FanDuel Parent Shuttering 2 Atlanta Offices After Losing Braves Broadcasting Rights

Atlanta Office

The parent company of sports betting platform FanDuel is laying off 74 Atlanta-area employees and shutting down two offices, two weeks after a host of Major League Baseball teams shed their broadcasting agreement with the operator.

Placeholder
FanDuel Sports Network, which is winding down operations, announced layoffs in Metro Atlanta.

Main Street Sports Group, the parent company of broadcaster FanDuel Sports Network, said in a letter to state officials that it was closing its facilities in Colony Square in Midtown and at 3845 Pleasantdale Road, a 129K SF building in Doraville. 

It wasn't immediately clear how much Main Street leased in each building. The 335K SF 100 Colony Square tower that FanDuel Sports Network had office space in is marketing up to 60K SF, with the biggest available block reaching about 15K SF.

In its Worker Adjustment and Retraining Notification Act letter posted on the Technical College System of Georgia, Main Street said the action was expected to be permanent, with layoffs over the course of 14 days beginning April 14. Affected positions include the vice president of finance, editors, director of linear ad systems and producers. 

A source familiar with the layoffs told Bisnow they will not impact FanDuel’s fantasy sports betting technology hub operation at Ponce City Market, which is a separate business from FanDuel Sports Network. FanDuel opened a 68K SF facility at the iconic adaptive reuse project in the Old Fourth Ward in 2022.

Main Street has struggled to find a buyer or financial partner for its cash-strapped FanDuel Sports Network and failed to make scheduled rights payments in December, CBS News reported. On Feb. 3, the Cincinnati Reds, Kansas City Royals, Miami Marlins, Milwaukee Brewers, St. Louis Cardinals and Tampa Bay Rays announced they were parting with the network to allow MLB itself to broadcast their games, The Athletic reported.

The Atlanta Braves also parted ways with FanDuel Sports Network in January but have yet to announce a new local broadcasting arrangement for their games, according to CBS. 

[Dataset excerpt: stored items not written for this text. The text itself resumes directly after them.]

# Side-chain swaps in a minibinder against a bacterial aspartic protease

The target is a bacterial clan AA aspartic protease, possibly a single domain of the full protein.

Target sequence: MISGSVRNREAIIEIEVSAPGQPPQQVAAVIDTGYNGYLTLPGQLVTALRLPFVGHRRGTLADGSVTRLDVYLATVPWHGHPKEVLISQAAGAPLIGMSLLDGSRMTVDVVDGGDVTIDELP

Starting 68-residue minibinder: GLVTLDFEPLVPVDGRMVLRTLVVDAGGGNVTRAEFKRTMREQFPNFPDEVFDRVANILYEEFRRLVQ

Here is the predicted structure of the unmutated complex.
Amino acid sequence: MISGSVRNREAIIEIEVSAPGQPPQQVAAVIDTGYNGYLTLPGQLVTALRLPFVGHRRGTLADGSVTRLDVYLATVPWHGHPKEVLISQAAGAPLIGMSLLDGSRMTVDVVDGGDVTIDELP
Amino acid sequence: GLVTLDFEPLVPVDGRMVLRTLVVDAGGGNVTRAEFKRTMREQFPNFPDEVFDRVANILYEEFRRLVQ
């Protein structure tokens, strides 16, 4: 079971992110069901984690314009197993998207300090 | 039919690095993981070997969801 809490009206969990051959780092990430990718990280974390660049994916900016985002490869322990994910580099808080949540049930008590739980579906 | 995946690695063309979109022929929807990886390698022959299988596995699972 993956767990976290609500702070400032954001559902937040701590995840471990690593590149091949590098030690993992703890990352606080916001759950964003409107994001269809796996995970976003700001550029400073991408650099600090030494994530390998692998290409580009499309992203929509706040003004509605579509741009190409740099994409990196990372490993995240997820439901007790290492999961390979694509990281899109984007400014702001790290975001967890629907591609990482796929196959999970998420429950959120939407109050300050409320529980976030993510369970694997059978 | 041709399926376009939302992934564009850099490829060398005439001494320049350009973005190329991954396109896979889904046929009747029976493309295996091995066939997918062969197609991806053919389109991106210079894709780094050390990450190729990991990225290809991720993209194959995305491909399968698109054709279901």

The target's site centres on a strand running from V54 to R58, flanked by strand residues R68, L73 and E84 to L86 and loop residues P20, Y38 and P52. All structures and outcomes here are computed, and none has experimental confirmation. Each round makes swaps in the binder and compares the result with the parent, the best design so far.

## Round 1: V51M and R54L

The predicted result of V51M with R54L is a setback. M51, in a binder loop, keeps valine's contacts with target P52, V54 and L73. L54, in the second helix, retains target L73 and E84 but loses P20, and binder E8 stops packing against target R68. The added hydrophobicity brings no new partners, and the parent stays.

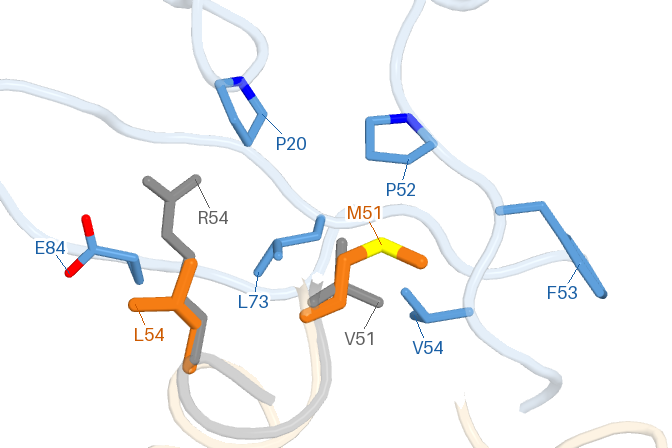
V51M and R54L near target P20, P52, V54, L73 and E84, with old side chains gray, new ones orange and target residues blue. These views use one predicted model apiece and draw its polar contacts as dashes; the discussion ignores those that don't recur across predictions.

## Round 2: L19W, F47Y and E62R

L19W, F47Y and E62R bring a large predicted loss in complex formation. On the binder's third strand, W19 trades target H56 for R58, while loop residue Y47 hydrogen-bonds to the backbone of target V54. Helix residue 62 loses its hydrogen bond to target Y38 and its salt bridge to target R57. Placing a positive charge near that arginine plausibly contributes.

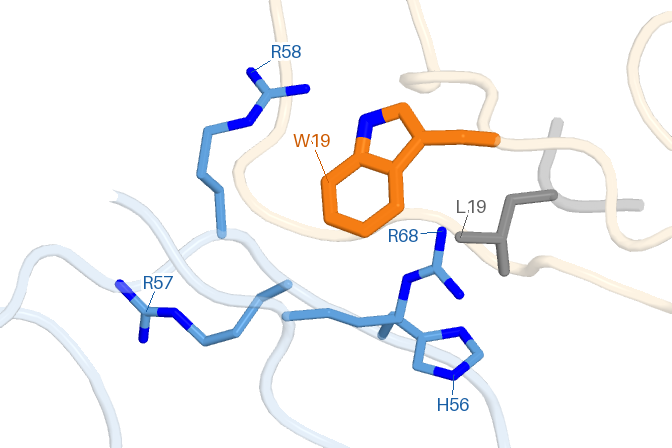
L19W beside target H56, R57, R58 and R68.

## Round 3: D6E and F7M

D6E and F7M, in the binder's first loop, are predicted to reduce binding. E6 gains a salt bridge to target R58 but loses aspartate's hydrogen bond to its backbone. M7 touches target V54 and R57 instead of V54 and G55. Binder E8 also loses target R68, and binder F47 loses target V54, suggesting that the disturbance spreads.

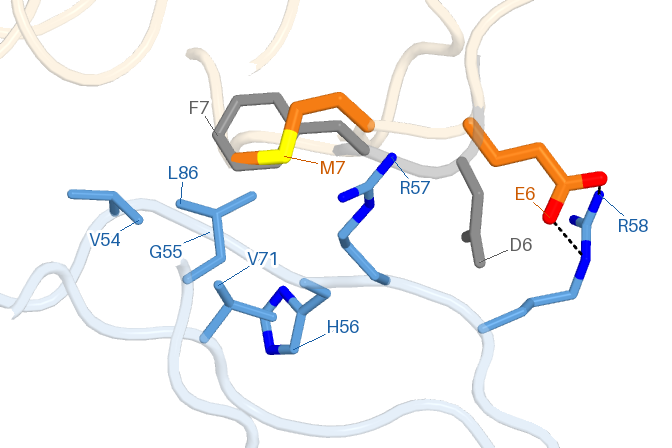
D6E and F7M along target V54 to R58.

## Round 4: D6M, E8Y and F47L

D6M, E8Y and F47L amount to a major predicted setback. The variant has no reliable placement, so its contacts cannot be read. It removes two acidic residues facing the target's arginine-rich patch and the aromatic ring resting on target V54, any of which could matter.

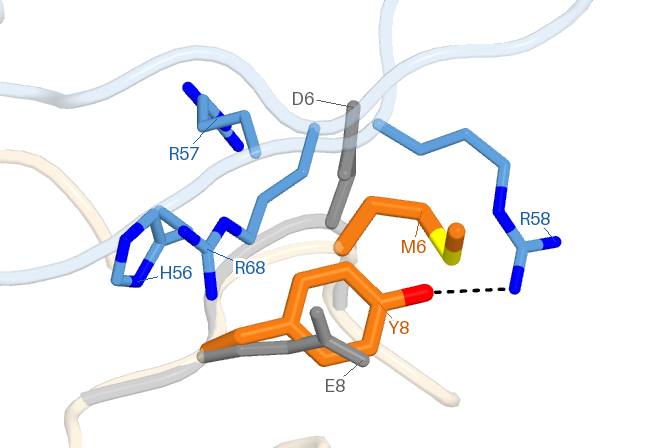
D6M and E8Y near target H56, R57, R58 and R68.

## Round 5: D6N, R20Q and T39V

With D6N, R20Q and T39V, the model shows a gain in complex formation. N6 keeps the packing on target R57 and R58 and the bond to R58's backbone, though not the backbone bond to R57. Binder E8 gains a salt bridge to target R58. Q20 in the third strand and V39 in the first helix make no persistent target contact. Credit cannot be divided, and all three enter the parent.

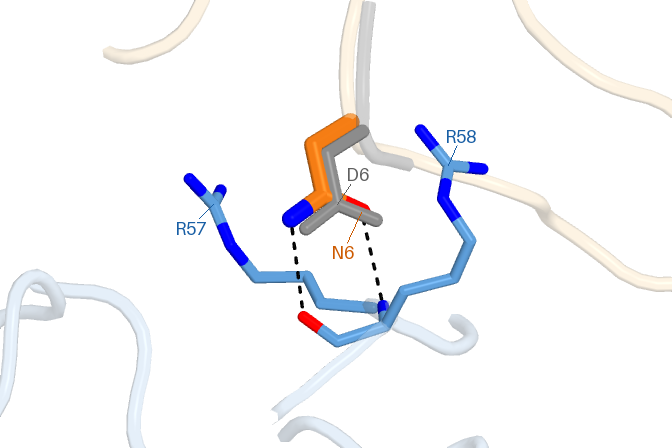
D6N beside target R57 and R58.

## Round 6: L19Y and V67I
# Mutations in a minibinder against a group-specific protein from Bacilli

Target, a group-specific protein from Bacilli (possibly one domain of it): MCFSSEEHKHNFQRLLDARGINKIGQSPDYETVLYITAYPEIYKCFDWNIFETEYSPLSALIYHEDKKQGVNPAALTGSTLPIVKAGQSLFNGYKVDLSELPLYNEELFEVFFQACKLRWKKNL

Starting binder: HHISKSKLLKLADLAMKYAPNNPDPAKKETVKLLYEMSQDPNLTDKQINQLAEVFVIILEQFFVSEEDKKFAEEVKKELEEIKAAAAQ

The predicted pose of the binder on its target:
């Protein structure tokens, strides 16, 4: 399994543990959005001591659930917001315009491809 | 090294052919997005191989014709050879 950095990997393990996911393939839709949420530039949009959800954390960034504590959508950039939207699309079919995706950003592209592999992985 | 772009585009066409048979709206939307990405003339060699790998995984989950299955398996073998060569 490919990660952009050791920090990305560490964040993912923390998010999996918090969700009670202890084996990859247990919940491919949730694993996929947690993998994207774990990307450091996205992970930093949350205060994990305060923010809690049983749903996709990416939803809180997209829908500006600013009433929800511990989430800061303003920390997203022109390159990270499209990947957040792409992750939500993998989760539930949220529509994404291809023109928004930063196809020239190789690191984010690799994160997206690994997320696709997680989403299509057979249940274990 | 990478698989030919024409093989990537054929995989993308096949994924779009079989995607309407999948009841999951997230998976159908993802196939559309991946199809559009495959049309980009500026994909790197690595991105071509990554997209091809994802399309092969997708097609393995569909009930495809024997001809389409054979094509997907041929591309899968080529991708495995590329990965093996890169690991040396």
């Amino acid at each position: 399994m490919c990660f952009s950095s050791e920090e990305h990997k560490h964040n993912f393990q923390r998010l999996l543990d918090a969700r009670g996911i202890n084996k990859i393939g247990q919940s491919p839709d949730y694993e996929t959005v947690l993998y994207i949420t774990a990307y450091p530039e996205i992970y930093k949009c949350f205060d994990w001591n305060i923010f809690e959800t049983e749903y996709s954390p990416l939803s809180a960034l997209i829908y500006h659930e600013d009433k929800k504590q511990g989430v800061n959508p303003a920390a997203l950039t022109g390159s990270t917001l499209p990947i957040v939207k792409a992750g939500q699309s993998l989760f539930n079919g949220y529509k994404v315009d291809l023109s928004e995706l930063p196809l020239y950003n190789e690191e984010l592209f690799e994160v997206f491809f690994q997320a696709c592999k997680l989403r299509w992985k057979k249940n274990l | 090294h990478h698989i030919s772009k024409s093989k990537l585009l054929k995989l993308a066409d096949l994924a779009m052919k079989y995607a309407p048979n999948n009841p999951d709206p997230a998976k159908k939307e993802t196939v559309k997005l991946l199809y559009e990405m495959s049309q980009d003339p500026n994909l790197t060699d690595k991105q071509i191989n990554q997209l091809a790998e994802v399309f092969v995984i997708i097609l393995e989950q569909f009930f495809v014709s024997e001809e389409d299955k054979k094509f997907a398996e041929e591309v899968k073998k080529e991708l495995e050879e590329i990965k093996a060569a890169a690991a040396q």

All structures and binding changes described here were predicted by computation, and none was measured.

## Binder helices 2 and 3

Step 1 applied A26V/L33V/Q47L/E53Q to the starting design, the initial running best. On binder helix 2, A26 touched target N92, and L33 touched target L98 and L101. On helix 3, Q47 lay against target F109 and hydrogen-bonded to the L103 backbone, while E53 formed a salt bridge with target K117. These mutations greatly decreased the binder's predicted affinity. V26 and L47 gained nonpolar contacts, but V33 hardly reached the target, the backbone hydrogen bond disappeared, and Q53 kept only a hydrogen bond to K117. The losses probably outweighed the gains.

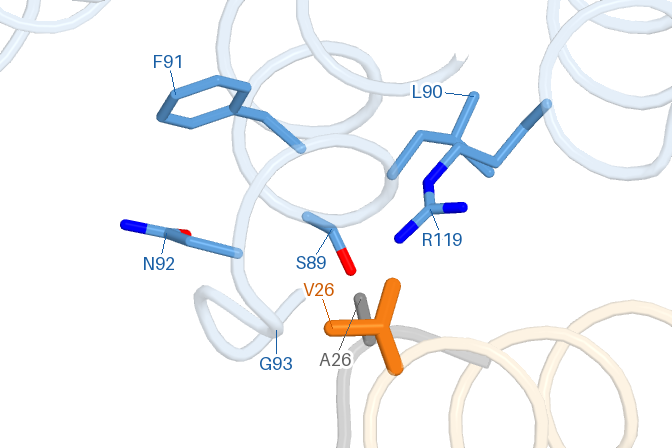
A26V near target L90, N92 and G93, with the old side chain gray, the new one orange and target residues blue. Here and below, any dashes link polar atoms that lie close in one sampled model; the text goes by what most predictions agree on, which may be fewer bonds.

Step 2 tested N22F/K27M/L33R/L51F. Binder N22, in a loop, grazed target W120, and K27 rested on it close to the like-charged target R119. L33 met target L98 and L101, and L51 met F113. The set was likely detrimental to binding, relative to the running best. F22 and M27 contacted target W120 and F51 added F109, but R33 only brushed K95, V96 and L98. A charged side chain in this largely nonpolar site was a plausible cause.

Once known as Diamond Sports Group, Main Street fell into bankruptcy in March 2023 with $9B in debt, ESPN reported. While it emerged from bankruptcy 22 months later, it missed a payment in December to the Cardinals as it scrambled to strike a deal with British sports entertainment platform DAZN, according to ESPN. ESPN reported that talks with DAZN “eventually disintegrated.”